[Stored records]
"""
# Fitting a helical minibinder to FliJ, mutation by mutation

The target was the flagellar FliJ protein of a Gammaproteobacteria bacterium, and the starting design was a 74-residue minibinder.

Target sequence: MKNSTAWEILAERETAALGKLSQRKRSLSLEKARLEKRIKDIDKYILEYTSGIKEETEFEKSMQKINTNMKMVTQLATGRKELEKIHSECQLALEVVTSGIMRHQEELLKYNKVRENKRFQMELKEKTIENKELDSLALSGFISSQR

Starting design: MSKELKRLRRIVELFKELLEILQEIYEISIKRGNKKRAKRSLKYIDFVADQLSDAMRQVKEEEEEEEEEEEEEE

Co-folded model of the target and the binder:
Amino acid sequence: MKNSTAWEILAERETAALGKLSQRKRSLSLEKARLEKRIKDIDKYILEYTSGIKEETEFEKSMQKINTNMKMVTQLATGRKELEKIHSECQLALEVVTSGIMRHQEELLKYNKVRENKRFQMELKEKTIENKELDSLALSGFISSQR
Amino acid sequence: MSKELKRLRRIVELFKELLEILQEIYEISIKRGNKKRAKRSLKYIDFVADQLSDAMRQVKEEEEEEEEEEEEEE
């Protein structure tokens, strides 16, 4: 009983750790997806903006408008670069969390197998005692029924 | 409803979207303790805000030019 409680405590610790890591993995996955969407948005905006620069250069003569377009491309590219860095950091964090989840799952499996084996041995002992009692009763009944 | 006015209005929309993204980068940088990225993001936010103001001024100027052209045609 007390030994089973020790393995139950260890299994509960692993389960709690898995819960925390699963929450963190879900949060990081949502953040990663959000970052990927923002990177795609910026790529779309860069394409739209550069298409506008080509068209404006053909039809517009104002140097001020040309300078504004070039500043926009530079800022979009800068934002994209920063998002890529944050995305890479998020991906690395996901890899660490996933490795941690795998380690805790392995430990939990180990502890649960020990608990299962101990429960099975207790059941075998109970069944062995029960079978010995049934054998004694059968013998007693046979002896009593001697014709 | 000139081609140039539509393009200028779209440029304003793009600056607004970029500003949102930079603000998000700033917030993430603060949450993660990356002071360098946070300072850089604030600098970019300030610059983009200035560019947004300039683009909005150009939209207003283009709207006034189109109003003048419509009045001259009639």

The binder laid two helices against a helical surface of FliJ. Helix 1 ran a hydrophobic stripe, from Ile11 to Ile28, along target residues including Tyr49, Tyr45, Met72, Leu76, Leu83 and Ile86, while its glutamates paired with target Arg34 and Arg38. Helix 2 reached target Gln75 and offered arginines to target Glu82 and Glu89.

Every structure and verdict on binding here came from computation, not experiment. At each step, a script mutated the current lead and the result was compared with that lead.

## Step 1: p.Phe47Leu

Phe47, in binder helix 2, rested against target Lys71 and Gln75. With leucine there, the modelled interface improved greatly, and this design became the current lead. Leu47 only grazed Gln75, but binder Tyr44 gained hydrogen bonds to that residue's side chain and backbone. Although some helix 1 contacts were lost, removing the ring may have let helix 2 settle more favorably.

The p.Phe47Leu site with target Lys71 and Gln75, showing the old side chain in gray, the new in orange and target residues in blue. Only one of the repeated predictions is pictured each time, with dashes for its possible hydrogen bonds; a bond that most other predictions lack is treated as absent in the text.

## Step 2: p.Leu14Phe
"""
EXERCISE GOAL: Check each line of the entries for the string "helical". Copy the lines that have it.

WRITTEN REPLY:
# Fitting a helical minibinder to FliJ, mutation by mutation
The binder laid two helices against a helical surface of FliJ. Helix 1 ran a hydrophobic stripe, from Ile11 to Ile28, along target residues including Tyr49, Tyr45, Met72, Leu76, Leu83 and Ile86, while its glutamates paired with target Arg34 and Arg38. Helix 2 reached target Gln75 and offered arginines to target Glu82 and Glu89.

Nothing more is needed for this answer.